Крейцерова соната
Автор: Игорь РезниковСоната № 9 для скрипки и фортепиано ля мажор, op. 47 (1802), «Крейцерова соната» — одно из лучших и наиболее известных камерных произведений Людвига ван Бетховена. Ровно 222 года назад, 24 мая 1803 года, она впервые прозвучала в Вене.
Вряд ли найдется другое такое сочинение Бетховена, чье название, репутация и популярность основывались бы на стольких недоразумениях. В 1803 году Людвиг ван Бетховен познакомился у князя Лихновского с молодым скрипачом Джорджем Полгрином Бриджтауэром. Этот музыкант, сын чернокожего выходца с острова Барбадос, был замечательным виртуозом из плеяды музыкальных вундеркиндов, которых обожал XVIII век. Он получил первые уроки музыки от Йозефа Гайдна, в 10-летнем возрасте уже дебютировал в Париже, в 1790 году переселился в Англию, в 1811 получил степень бакалавра музыки Оксфордского университета, занимался преподаванием и выступал с оркестром Королевского филармонического общества. Бетховен некоторое время переписывался с ним. Переписка сохранилась, и она свидетельствует о дружеском расположении Бетховена к этому музыканту. Композитор обращается к нему не иначе, как «любезный Бриджтауэр» и называет его «очень искусным виртуозом, в совершенстве владеющим своим инструментом».

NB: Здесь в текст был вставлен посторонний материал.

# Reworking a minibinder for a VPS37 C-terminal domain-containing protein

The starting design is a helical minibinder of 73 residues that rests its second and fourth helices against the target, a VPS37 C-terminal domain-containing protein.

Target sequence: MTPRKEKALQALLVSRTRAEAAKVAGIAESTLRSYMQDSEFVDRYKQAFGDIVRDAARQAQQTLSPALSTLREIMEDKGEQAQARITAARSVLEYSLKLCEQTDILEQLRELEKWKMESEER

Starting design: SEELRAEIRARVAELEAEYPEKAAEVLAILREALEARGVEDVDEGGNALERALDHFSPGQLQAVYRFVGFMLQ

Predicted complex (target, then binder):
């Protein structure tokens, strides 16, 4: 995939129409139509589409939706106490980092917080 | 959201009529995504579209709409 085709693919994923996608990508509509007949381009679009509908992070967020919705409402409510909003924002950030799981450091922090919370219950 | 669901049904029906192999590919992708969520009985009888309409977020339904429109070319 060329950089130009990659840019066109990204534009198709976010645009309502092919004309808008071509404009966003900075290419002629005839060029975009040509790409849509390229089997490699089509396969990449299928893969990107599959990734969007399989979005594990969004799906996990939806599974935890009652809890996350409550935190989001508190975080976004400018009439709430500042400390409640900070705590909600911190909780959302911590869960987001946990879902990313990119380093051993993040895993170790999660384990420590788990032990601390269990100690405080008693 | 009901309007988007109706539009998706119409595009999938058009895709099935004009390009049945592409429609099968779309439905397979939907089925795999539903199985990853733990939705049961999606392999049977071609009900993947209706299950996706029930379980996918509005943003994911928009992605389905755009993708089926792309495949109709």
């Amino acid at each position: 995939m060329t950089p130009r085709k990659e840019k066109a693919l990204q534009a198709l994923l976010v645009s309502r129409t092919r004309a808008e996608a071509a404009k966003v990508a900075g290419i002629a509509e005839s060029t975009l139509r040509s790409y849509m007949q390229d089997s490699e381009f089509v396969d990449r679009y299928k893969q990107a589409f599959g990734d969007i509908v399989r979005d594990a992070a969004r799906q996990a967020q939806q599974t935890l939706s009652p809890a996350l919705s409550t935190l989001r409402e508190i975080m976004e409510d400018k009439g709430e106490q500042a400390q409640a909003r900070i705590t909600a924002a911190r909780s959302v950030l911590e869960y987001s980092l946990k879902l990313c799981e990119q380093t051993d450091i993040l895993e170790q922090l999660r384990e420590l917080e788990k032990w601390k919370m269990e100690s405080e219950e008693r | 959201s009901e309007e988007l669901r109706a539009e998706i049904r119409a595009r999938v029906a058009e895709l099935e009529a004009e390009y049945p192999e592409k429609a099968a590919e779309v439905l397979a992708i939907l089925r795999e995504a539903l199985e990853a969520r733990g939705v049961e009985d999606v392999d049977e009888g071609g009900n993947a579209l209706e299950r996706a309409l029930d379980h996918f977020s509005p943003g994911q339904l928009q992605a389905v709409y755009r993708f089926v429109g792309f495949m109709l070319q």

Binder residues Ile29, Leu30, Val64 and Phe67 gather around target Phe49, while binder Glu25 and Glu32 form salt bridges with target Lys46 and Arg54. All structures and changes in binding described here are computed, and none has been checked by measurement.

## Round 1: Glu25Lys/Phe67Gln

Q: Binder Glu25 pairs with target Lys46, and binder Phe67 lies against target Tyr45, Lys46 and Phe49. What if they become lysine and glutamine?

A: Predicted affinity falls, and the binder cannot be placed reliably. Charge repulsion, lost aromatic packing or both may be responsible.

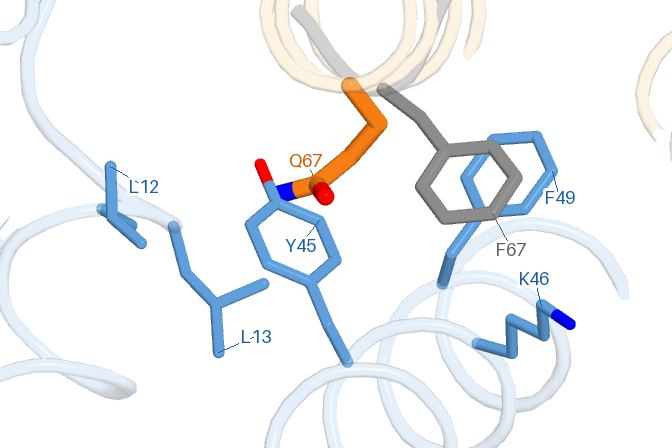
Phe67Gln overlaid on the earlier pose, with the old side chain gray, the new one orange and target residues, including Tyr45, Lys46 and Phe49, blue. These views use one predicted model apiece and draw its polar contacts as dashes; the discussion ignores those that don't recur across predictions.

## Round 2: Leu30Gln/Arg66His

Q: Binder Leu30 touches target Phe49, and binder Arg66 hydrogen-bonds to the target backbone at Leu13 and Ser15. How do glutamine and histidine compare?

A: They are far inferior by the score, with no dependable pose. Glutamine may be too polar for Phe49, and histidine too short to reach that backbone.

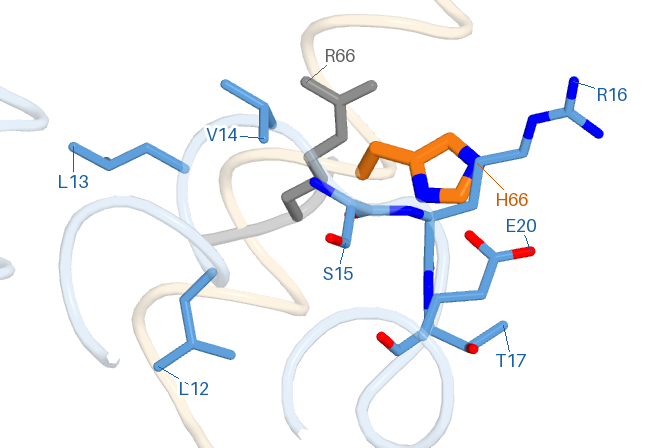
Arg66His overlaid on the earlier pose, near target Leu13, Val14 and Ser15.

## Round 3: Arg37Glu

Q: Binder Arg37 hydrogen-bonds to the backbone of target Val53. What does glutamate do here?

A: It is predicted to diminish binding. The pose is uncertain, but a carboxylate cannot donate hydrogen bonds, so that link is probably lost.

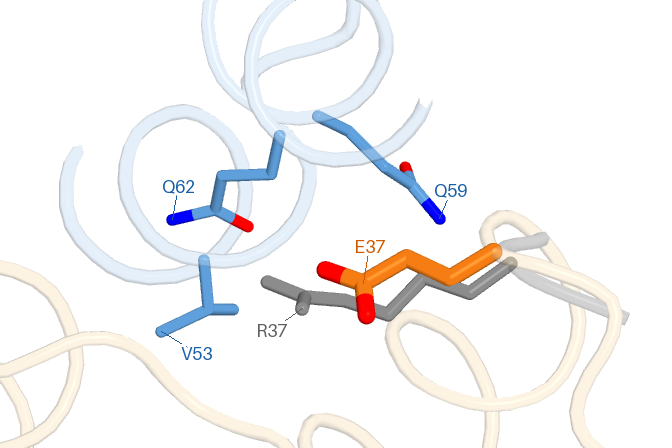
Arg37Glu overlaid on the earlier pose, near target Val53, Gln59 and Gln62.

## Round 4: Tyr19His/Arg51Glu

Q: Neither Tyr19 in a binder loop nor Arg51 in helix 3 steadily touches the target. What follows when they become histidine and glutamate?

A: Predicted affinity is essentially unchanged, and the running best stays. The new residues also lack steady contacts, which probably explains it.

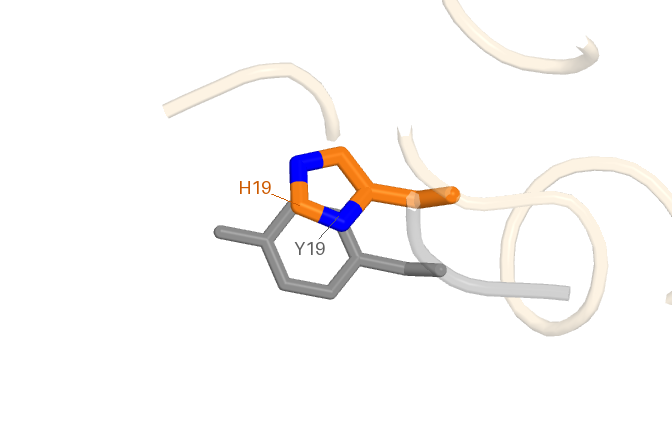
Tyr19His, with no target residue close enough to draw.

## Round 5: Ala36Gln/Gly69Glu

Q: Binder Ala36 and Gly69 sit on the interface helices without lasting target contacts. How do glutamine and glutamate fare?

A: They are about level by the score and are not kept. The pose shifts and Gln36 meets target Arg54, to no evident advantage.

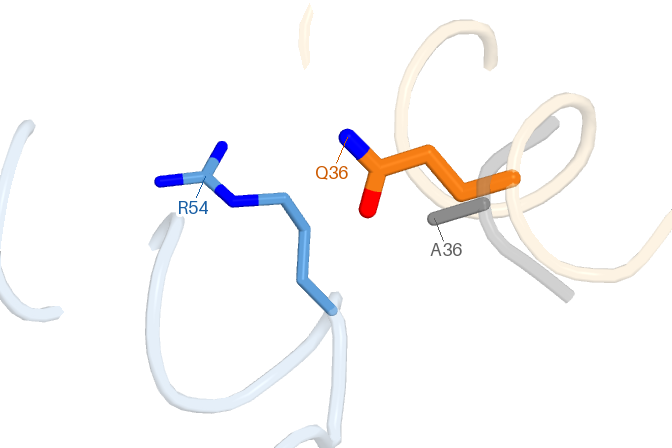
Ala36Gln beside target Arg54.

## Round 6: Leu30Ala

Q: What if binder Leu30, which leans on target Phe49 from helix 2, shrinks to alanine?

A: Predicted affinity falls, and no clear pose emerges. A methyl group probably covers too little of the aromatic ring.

Оценив по достоинству мастерство скрипача, композитор и написал для него сонату с шуточным посвящением по-итальянски, которое сохранилось на черновом автографе в архиве Бетховена: «Sonata mulattica composta per il Mulatto Brischdauer gran Pazzo e compositore mulattico» - «Мулатская соната, сочинённая для мулата Бридждауэра, большого шута и мулатского композитора».

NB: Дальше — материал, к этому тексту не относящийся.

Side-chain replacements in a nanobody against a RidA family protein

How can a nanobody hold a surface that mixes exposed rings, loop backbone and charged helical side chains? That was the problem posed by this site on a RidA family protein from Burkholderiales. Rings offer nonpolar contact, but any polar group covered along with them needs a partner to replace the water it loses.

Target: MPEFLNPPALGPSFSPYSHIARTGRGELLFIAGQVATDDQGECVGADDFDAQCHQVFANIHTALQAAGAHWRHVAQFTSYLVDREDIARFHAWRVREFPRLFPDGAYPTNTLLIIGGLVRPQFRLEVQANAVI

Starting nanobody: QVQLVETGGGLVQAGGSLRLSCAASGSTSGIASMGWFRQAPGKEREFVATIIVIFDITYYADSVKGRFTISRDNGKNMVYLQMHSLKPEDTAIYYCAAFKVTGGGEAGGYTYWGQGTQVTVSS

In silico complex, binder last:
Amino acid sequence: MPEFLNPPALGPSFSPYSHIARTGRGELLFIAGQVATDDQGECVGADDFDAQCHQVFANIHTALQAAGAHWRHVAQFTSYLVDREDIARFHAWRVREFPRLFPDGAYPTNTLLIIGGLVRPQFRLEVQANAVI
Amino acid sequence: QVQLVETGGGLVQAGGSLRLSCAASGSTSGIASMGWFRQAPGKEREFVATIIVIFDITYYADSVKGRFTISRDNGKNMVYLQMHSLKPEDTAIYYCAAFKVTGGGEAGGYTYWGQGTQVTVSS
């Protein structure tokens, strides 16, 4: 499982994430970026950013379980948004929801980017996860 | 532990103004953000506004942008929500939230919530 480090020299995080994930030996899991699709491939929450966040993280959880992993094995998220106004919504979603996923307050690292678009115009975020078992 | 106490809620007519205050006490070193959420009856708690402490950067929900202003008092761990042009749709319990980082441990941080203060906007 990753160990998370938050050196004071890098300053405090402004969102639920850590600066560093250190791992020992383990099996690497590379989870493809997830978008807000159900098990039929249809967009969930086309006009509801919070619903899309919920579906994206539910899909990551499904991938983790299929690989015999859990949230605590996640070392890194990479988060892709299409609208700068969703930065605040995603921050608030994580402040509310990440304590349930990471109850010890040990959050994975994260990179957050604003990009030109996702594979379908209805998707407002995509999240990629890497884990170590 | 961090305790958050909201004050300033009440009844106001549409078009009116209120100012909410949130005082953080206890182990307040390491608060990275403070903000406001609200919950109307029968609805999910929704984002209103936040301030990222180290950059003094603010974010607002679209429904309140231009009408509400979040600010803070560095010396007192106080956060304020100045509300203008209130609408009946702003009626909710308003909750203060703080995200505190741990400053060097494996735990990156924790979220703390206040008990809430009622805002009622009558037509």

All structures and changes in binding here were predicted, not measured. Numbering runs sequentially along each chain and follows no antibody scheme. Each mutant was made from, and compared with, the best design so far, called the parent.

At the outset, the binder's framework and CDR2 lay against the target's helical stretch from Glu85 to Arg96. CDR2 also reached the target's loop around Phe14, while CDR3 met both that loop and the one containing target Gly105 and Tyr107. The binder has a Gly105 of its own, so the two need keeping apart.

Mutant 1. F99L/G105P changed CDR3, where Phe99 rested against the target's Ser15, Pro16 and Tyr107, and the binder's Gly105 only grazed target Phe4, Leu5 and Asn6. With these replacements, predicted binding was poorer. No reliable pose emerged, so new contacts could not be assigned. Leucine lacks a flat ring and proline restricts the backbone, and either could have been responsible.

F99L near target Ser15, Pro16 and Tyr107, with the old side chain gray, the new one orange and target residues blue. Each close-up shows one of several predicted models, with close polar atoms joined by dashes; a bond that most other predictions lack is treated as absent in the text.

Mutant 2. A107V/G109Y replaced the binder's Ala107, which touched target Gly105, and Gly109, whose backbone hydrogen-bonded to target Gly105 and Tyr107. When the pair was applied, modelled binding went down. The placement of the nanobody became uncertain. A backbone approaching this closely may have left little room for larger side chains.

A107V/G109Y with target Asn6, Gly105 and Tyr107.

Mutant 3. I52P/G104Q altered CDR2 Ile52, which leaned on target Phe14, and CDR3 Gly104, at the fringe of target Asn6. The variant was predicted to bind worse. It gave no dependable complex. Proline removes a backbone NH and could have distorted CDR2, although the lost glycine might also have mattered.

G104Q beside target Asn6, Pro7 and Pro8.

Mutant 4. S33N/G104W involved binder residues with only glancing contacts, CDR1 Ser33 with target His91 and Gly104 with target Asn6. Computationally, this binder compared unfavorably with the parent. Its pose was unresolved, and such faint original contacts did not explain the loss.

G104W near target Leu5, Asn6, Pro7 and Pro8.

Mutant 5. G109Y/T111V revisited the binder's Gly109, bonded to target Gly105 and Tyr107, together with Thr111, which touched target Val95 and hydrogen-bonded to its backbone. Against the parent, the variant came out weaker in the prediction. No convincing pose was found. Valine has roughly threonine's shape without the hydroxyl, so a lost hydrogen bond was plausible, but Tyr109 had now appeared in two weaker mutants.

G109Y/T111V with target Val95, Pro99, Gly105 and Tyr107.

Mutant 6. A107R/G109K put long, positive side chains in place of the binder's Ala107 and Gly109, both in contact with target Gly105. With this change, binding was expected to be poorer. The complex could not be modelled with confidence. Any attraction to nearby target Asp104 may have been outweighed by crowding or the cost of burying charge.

Бетховен закончил произведение накануне премьеры. Приятель Бетховена, пианист Фердинанд Рис вспоминал: «Однажды утром Бетховен уже в половине пятого послал за мною и велел: "Перепишите-ка мне быстренько скрипичную партию первого Allegro". Я переписал ее и дивно прекрасную тему с вариациями F-dur. Партия фортепиано была написана лишь отрывочно». Сам Бетховен исполнял фортепианную партию частично по своим черновикам, а часть произведения была переписана в одном экземпляре, и скрипачу приходилось заглядывать в ноты через плечо пианиста. Финал сонаты, впрочем, был написан раньше и предназначался для Сонаты для скрипки и фортепиано № 3 соль мажор, op.30. Концерт состоялся в павильоне венской дворцовой резиденции Аугартен по традиции рано, в 8 часов утра.

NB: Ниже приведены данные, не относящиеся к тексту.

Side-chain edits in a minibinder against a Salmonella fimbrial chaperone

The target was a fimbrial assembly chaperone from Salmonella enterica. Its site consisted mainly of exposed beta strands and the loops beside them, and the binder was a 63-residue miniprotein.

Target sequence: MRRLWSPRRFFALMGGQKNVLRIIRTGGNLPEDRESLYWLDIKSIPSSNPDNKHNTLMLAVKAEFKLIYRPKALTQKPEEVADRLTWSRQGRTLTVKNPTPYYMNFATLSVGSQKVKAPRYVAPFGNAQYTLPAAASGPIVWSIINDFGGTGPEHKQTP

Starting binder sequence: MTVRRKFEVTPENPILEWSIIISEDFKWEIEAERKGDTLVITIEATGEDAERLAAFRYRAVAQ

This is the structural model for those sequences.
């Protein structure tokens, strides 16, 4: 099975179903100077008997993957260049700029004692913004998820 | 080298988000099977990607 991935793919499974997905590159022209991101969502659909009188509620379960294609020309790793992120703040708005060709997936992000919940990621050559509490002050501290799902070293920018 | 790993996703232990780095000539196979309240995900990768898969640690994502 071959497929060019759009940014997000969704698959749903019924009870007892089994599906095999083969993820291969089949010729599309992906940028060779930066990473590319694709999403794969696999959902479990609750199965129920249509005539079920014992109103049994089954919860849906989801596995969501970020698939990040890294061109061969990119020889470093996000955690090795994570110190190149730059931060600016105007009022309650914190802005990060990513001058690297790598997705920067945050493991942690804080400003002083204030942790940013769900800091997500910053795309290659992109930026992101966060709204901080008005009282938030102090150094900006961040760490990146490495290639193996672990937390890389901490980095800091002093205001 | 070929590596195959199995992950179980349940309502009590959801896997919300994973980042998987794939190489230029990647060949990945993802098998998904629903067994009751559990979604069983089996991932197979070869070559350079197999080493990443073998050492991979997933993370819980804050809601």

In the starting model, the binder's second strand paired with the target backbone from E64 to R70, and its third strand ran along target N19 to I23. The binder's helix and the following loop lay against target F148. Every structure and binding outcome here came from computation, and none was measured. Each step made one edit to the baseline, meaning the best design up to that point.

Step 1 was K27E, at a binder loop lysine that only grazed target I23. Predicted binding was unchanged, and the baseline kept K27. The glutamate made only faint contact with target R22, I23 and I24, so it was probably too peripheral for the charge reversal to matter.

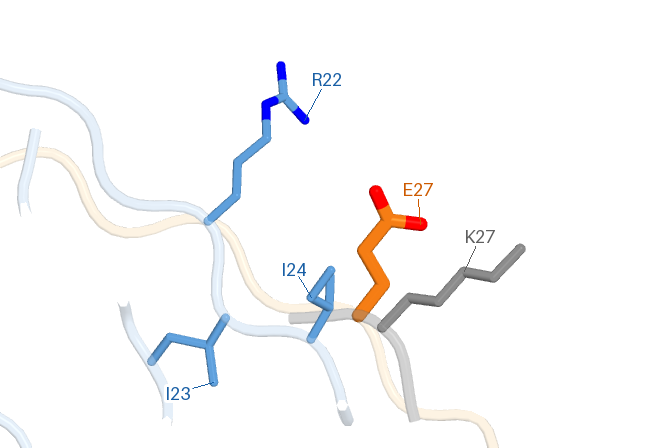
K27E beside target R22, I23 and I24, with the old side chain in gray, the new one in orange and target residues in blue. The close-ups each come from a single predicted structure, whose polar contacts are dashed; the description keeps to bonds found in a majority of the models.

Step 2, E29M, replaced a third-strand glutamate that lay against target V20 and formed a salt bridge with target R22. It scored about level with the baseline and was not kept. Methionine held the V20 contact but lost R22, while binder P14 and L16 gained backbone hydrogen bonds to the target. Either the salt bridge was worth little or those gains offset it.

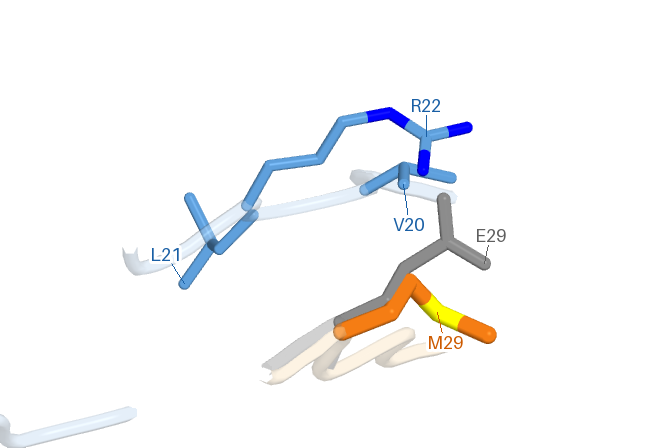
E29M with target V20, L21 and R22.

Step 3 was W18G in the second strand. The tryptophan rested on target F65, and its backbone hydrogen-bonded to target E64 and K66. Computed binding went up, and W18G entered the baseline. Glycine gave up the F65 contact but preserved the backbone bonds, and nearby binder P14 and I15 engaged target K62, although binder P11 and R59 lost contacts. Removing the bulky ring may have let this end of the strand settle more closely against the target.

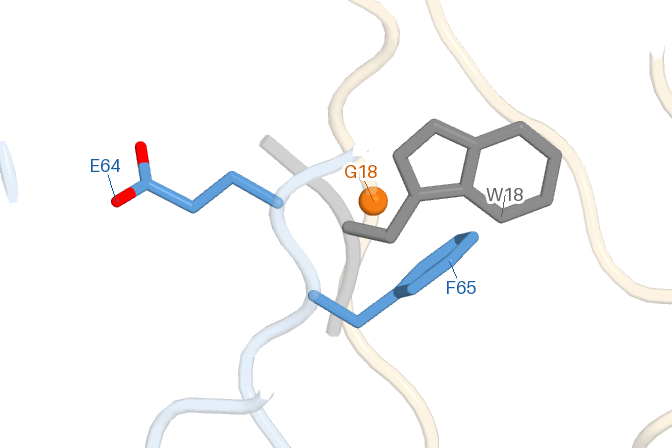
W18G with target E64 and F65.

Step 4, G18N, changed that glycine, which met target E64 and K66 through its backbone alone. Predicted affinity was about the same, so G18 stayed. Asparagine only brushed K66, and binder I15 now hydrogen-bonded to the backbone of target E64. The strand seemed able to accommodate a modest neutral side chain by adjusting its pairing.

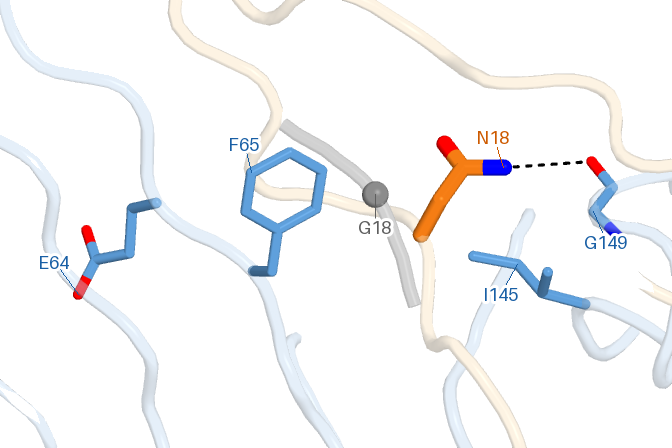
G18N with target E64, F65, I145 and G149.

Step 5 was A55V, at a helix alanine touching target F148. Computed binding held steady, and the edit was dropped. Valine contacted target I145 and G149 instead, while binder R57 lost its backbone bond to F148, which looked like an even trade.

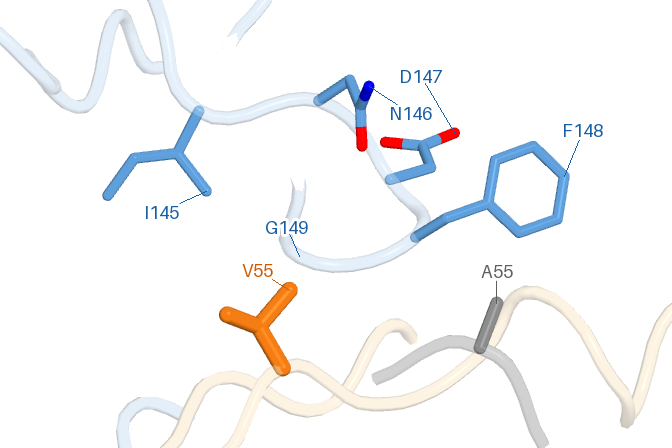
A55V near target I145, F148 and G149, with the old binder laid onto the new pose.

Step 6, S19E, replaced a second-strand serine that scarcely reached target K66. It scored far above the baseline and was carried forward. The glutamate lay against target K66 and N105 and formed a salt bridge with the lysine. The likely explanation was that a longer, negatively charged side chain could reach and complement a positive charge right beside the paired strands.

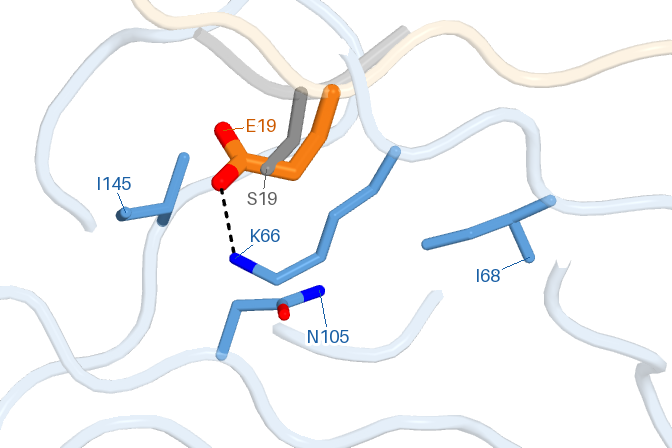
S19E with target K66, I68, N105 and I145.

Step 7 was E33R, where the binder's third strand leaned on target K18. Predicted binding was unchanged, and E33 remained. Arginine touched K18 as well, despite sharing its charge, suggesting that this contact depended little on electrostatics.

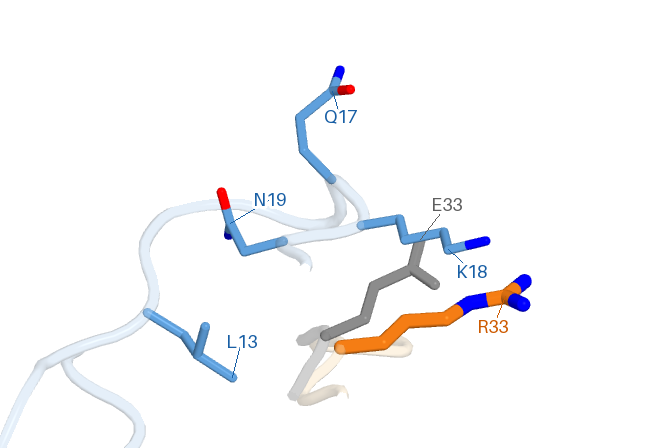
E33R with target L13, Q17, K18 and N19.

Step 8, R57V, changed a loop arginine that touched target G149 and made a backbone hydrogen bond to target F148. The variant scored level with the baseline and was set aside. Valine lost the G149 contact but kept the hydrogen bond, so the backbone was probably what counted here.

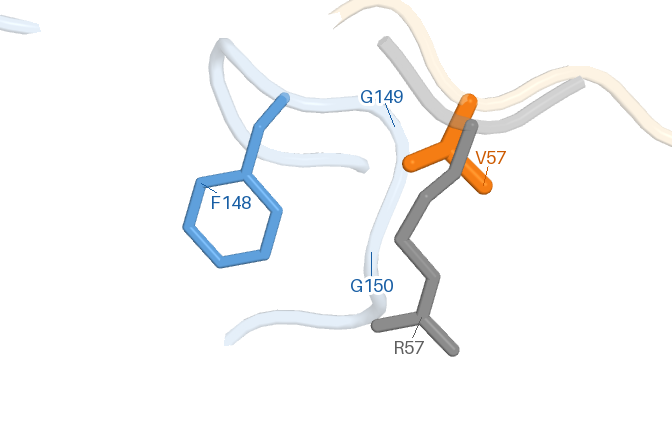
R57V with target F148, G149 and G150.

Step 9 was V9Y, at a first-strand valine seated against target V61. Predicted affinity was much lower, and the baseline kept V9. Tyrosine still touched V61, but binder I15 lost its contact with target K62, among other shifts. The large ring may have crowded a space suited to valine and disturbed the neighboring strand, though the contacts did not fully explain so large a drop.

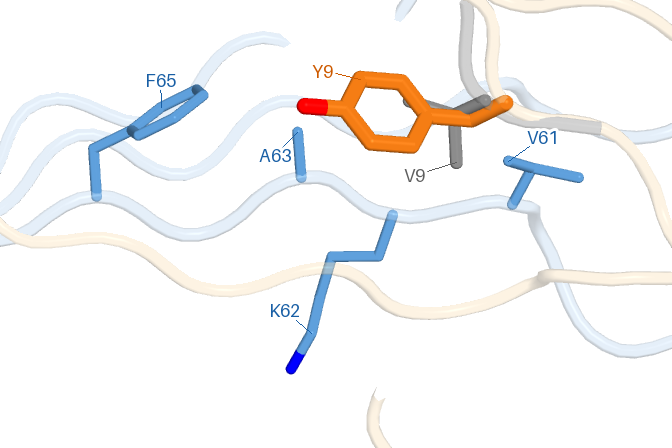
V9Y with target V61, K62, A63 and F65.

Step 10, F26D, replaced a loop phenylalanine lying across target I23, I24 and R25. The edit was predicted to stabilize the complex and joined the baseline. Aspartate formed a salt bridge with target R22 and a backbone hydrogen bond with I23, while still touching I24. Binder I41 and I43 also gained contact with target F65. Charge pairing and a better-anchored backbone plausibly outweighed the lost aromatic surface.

Хотя создавалось произведение для Бриджтауэра, и именно он стал первым его исполнителем, при публикации соната посвящалась не ему, а другому музыканту – французскому скрипачу Родольфу Крейцеру, который считался лучшим скрипачом своего времени. Что заставило Бетховена изменить посвящение? Существует версия, что Бриджтауэр и композитор поссорились на почве оскорбления, якобы нанесенном скрипачом некой даме, но это, конечно, не более чем легенда. Ее иногда возводят к книге «Жизнь Бетховена» Александра Уилока Тейера, хотя впервые она, по-видимому, появилась в мемуарной статье скрипача Трилуэлла в английском журнале «Musical World» в декабре 1858 года.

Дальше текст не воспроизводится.